If someone you know regularly falls asleep smack in the middle of a conversation with you, it doesn't necessarily mean they're bored.
They may not be able to help themselves—they may have narcolepsy, a condition that causes an uncontrollable urge to sleep. Estimates put the number of people affected in the U.S. between 135,000 and 200,000, but the number could be much higher, because there are so many medical conditions that cause fatigue. And narcolepsy is sometimes mistaken for other problems like learning disabilities, seizure disorders or even laziness.
A study published in the Nature and Science of Sleep, describes narcolepsy as an "underrecognized sleep disorder." But if this lifelong, chronic, complex and disabling condition affects you or someone you know, you'd sure like people to recognize that this overwhelming sleepiness is nothing personal.
Learn more about The 4 Most Common Sleep Disorders.
Though no one knows for sure, it's thought that narcolepsy, which is basically a disruption in the normal sleep-wake cycle, stems from a combination of environmental (toxins, heavy metals) and genetic factors. Yet even though there are specific genes associated with narcolepsy, the majority of people who have it have no family history.
Most people who have narcolepsy have low levels of hypocretin, a brain chemical that helps promote wakefulness.
Narcolepsy usually appears during childhood or adolescence, but it's possible for it to begin following a traumatic brain injury to the part of the brain responsible for regulating sleep or as a result of a tumor or other disease in the same region of the brain.
For someone already at risk for narcolepsy, bacterial or viral infections (like strep throat or influenza) may be a trigger.
For sure, narcolepsy can have a devastating effect on the quality of your everyday life, your relationships and the way you function. It's easy to imagine how troubling, frightening and unpleasant narcolepsy can be—and how dangerous, too. These "sleep attacks" can happen at essentially any time, like during a meal, or worse, while driving.
How do you know if it might be narcolepsy? The only sure way to diagnosis it is with a sleep study, but here are some signs:
- Excessive daytime sleepiness with an overwhelming urge to sleep during the day and several times a day.
- Sleep paralysis (unable to move or speak when falling asleep or waking up).
- Sleep attacks lasting about 10 minutes, often followed by a longer and refreshing nap.

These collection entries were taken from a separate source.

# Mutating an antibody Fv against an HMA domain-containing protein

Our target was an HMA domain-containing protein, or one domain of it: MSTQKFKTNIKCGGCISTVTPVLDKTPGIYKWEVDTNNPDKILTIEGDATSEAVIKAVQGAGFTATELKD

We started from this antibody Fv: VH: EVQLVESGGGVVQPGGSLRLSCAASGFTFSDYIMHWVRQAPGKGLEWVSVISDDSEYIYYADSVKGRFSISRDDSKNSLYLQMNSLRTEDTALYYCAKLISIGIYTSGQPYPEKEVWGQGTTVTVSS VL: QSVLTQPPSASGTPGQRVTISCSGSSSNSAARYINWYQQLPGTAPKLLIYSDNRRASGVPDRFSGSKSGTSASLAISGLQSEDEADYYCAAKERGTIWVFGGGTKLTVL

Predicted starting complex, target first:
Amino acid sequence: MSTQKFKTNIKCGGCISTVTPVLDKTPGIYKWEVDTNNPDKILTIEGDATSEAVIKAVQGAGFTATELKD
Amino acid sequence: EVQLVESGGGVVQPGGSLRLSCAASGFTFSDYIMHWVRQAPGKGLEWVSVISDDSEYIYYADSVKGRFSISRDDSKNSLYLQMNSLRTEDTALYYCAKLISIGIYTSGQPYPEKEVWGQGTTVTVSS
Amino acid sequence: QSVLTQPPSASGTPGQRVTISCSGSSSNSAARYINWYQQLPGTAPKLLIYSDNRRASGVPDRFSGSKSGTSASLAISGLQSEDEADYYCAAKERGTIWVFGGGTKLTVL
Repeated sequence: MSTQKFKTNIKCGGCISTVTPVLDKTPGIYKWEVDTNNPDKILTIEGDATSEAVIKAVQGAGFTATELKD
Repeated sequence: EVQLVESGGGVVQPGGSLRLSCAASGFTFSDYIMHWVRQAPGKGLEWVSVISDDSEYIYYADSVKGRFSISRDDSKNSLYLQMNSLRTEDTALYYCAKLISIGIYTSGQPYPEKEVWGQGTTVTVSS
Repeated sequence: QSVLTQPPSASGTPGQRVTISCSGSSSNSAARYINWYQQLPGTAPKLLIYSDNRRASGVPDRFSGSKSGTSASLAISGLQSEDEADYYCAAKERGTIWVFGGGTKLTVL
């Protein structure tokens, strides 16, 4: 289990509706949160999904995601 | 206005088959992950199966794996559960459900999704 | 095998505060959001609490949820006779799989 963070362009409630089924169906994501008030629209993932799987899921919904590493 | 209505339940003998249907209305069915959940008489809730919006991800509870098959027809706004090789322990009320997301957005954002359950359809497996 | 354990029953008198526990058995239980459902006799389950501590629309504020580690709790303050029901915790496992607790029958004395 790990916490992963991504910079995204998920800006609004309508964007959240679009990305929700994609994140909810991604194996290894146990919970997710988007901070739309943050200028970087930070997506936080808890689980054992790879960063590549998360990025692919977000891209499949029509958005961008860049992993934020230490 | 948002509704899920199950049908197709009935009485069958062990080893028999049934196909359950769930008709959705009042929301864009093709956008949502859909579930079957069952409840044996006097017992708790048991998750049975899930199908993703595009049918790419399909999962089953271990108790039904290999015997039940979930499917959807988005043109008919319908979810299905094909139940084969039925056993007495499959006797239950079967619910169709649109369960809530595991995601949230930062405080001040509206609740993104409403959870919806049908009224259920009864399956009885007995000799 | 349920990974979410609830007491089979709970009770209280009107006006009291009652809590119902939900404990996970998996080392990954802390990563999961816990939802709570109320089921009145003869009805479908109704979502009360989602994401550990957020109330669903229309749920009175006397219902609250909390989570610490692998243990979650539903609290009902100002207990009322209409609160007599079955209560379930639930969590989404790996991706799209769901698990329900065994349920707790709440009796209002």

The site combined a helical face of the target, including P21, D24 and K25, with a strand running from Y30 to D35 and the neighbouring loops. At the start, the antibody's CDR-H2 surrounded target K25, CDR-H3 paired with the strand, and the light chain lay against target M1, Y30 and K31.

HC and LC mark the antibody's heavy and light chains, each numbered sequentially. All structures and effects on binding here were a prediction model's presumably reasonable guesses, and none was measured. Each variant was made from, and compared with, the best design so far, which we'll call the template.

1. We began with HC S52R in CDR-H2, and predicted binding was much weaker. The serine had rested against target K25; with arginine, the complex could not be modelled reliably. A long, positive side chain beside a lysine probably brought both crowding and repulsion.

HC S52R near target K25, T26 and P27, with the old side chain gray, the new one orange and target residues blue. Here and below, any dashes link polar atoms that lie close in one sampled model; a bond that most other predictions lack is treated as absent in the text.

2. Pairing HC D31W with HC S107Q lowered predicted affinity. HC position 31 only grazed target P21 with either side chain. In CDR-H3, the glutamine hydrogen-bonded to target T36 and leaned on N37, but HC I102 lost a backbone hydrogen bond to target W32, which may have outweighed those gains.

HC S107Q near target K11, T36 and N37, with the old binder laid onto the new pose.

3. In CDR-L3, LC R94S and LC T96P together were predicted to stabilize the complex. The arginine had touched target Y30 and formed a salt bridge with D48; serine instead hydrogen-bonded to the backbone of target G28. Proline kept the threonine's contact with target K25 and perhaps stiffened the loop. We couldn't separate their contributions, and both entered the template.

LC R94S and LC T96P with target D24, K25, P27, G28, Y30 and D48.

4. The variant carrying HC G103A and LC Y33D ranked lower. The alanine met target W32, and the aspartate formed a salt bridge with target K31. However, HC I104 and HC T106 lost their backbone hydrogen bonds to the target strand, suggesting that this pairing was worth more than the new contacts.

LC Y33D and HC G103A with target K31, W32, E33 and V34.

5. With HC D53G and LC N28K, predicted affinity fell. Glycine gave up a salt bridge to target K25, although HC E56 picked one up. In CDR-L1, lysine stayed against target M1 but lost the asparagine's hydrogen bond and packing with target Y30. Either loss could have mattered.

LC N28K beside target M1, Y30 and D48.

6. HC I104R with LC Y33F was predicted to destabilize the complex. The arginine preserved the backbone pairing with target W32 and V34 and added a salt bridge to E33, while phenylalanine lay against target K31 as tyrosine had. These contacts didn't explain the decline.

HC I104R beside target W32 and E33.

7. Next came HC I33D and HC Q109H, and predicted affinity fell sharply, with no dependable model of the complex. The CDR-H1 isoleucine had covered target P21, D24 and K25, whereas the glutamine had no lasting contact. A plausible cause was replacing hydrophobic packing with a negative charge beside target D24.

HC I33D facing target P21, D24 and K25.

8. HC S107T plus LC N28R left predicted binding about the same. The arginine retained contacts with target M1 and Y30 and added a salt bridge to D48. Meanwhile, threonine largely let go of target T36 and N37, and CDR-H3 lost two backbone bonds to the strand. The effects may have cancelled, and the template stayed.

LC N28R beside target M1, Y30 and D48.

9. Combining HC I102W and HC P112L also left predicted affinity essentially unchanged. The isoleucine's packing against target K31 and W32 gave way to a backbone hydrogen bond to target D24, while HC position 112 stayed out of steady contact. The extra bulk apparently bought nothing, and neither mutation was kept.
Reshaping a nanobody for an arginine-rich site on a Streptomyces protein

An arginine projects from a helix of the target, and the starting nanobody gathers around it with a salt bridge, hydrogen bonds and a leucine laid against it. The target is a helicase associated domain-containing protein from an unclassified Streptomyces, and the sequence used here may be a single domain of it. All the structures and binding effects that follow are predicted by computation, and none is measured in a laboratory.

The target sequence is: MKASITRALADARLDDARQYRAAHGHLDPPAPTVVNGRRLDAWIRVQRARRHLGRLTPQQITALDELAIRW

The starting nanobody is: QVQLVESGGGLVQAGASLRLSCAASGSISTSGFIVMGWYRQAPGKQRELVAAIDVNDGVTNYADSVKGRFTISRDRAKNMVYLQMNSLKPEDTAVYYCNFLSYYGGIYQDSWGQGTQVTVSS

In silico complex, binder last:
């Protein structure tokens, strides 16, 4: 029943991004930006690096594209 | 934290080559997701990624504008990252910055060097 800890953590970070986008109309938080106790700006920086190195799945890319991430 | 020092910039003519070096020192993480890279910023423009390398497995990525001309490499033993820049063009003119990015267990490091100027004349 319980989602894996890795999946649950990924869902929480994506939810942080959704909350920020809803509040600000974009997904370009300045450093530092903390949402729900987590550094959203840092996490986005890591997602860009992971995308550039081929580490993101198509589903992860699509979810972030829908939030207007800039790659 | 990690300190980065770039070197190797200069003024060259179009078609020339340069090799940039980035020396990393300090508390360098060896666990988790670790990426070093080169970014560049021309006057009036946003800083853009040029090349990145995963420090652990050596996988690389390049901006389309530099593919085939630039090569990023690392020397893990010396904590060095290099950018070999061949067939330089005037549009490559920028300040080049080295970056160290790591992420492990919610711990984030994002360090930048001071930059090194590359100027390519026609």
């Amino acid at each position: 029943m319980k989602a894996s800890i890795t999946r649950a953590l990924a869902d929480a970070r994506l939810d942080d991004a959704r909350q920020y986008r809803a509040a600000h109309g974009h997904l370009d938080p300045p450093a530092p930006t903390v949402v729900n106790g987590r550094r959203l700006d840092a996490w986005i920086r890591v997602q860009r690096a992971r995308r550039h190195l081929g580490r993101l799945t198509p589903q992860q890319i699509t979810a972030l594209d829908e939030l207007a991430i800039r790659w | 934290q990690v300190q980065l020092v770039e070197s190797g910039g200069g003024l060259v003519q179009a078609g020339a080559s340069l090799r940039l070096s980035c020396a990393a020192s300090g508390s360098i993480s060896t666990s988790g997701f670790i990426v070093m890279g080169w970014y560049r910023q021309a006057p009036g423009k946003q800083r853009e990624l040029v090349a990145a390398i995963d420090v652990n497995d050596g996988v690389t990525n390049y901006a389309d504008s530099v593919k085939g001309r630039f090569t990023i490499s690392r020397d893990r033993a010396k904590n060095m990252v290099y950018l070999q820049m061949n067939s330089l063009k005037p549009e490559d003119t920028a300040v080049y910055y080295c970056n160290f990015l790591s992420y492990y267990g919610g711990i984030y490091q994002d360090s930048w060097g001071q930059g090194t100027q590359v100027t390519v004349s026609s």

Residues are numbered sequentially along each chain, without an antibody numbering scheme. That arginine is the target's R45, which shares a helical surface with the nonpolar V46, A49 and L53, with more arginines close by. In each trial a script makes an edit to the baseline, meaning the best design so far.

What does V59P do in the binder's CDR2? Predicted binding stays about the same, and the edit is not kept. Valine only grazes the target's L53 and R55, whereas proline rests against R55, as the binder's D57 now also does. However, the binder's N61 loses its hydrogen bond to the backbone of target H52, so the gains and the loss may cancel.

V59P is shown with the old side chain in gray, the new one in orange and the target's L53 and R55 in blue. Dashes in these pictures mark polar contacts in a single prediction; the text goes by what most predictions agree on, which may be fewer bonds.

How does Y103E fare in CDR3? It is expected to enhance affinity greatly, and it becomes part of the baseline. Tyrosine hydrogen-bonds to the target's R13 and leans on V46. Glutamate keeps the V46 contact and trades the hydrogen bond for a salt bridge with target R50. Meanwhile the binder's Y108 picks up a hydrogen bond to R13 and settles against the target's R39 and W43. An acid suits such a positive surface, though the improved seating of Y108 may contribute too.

- Disrupted nocturnal sleep (most people can only sleep for a few hours a night). Learn more about What to Do When You Can't Sleep at Night.
- Vivid hallucinations when falling asleep or while waking.
- Sudden loss of muscle tone (cataplexy) in response to strong emotions like laughing, anger or surprise. This can cause the affected person to slump over or fall and may result in injury. (Not everyone with narcolepsy has cataplexy, but most do.)
- Vivid, realistic and/or disturbing dreams which the person may act out by talking in their sleep or moving excessively.
Some people who fall asleep in the middle of an activity will continue on with that activity. Known as automatic behavior, they're not aware of what they're doing during this time. As a result, they don't do it well. For instance, if they fall asleep while writing, they'll continue to write but the words won't make sense.
For people with narcolepsy, its best to be treated by someone specially trained to deal with this complex condition, like a physician certified in sleep medicine or neurology. Sometimes treatments are combined and several are tried before the best results are achieved.
Though there's no cure for narcolepsy, medicines (which may include antidepressants and amphetamine-like stimulants), lifestyle changes and various other behavioral therapies can help to improve symptoms. Research is ongoing and scientists continue to uncover causes and create more effective treatments.